» TASK ITEM
Your result should be every line of the records below that contains the word "which".

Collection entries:
※ ※ ※
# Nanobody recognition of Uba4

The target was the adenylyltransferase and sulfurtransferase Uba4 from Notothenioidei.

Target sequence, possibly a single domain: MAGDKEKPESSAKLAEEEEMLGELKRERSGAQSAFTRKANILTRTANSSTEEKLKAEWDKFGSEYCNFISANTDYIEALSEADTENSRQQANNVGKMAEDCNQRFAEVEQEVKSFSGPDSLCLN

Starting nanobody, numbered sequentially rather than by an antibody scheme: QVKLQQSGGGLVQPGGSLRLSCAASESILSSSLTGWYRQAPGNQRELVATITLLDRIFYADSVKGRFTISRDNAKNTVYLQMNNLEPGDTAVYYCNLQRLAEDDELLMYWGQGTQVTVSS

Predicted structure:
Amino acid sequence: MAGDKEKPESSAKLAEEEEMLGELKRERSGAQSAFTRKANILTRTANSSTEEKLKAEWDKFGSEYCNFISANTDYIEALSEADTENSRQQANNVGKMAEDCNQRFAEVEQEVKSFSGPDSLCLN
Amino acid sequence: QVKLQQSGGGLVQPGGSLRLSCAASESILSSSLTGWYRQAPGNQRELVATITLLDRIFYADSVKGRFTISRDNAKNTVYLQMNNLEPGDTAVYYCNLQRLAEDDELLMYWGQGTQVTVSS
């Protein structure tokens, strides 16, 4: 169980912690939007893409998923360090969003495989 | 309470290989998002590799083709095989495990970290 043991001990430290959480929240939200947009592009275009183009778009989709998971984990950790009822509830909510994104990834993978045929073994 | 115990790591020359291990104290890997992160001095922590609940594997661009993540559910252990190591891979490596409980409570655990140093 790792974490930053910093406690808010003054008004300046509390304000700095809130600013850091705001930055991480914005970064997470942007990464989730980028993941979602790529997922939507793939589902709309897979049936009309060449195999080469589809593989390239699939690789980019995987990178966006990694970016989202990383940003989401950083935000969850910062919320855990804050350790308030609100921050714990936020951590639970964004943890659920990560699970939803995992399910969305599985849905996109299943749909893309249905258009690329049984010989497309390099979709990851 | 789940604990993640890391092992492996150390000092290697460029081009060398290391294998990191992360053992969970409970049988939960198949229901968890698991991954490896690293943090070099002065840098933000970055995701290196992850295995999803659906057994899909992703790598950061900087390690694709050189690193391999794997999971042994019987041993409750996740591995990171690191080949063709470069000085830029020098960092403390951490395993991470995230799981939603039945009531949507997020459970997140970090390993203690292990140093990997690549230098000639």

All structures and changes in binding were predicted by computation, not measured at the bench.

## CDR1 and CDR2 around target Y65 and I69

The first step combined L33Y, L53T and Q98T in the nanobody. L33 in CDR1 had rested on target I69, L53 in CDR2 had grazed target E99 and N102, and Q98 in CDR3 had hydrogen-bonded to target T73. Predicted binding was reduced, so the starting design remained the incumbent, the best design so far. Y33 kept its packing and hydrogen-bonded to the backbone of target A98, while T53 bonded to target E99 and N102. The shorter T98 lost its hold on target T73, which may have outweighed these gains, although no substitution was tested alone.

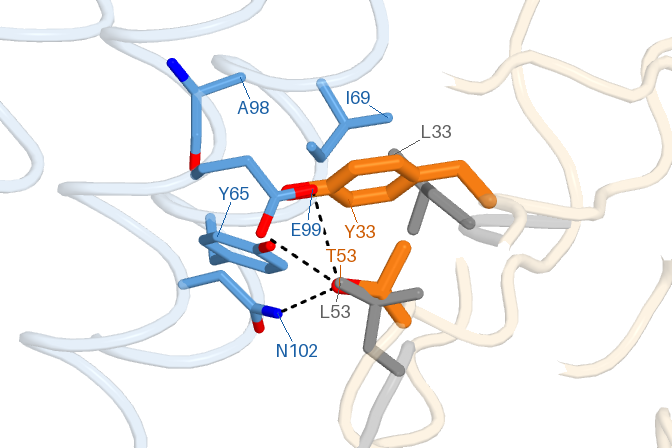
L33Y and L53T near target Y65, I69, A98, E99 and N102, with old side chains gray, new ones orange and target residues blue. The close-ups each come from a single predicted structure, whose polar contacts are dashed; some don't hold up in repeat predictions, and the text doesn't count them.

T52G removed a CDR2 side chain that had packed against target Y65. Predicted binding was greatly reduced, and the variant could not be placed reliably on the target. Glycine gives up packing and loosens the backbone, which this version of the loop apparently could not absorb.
※ ※ ※
» SOLUTION BELOW
The first step combined L33Y, L53T and Q98T in the nanobody. L33 in CDR1 had rested on target I69, L53 in CDR2 had grazed target E99 and N102, and Q98 in CDR3 had hydrogen-bonded to target T73. Predicted binding was reduced, so the starting design remained the incumbent, the best design so far. Y33 kept its packing and hydrogen-bonded to the backbone of target A98, while T53 bonded to target E99 and N102. The shorter T98 lost its hold on target T73, which may have outweighed these gains, although no substitution was tested alone.
T52G removed a CDR2 side chain that had packed against target Y65. Predicted binding was greatly reduced, and the variant could not be placed reliably on the target. Glycine gives up packing and loosens the backbone, which this version of the loop apparently could not absorb.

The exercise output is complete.